1. Buy the Best Steaks for Grilling
Starting with a thick steak is key for grilling, but which cuts are best? The many options at the supermarket or butcher can overwhelm you if you don’t know what to look for. Here are some of our favorite cuts for making really good grilled steak:
2. Choose the Most Tender Steak Tips
After testing more than 50 pounds of steak tips, we decided that the only ones worth grilling were made from flap meat, sometimes labeled as sirloin tips. Of the three most common cuts (cubes, strips, and steaks), we suggest selecting whole steaks. Since cubes and strips are often cut from nearby muscles in the hip and butt, they tend to be less tender and not as tasty.

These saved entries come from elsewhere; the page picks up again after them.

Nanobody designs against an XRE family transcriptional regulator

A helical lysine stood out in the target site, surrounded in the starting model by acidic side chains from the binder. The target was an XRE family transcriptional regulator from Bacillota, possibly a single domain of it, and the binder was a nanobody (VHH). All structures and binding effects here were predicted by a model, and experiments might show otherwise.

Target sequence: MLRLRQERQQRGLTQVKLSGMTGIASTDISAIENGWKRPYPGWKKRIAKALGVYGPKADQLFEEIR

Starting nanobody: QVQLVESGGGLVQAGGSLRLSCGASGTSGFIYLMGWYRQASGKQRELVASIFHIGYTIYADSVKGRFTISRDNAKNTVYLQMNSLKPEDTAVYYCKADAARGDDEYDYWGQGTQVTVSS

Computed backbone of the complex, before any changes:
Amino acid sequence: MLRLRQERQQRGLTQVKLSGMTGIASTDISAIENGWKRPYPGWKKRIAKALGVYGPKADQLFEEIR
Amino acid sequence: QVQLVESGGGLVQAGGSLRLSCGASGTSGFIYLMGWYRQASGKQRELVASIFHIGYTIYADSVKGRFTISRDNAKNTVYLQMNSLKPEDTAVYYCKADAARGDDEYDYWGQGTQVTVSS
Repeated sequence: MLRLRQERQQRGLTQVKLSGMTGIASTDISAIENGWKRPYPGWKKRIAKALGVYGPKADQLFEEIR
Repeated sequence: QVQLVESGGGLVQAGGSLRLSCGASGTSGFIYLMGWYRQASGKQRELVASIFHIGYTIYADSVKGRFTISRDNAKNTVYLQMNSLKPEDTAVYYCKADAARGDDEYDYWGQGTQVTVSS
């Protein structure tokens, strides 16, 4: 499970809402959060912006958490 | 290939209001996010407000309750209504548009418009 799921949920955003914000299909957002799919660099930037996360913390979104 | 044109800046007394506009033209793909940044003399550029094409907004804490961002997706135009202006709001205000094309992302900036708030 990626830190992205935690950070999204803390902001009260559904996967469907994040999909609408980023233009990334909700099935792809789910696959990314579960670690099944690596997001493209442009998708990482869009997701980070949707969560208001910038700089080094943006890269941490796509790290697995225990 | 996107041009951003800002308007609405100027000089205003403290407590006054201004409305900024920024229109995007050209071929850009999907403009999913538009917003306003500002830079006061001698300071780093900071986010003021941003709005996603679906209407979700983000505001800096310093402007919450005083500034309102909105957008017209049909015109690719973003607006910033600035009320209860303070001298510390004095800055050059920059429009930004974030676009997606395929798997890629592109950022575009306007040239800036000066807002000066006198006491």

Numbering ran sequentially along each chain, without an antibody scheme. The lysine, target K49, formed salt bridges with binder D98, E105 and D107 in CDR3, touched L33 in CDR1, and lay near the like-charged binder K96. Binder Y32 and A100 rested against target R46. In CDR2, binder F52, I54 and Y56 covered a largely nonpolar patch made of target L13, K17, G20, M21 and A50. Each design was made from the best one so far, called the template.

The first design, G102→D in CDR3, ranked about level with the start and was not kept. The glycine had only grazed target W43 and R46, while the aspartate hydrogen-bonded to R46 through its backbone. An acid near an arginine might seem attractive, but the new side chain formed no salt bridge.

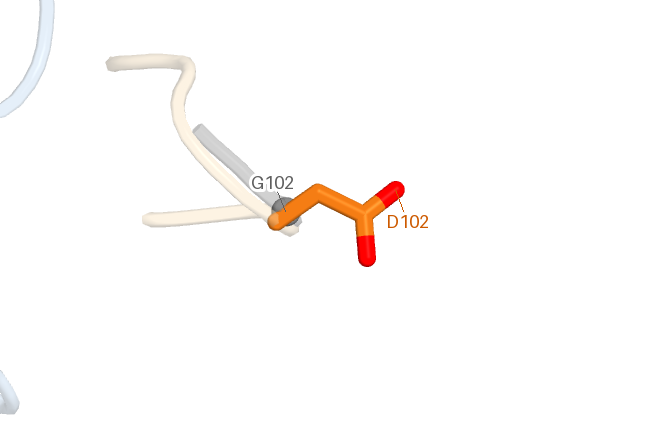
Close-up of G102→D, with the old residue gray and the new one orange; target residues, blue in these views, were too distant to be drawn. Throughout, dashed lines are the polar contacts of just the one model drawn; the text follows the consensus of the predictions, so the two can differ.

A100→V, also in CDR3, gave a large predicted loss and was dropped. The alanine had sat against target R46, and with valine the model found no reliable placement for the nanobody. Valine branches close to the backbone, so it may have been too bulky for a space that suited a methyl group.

3. Grill Steak to the Right Temperature
When it’s time to see if your steak is done, put down the knife and pull out your handy instant-read thermometer instead. (In the test kitchen, we usually like our steaks medium, cooked to 130 to 135 degrees.) To ensure you get an accurate reading, it’s important to know where the sensor is on your thermometer. To find out, bring a pot of water to a boil and slowly lower the thermometer into it until it registers 212 degrees (adjusting for high altitudes), at which point you’ve found the sensor. Then, when you check the temperature of your steak, insert the thermometer so the sensor is right in the middle and not in contact with the bone (we recommend inserting the thermometer through the side of the meat). Don’t forget to check each individual steak, as some may cook more quickly depending on thickness and location on the grill.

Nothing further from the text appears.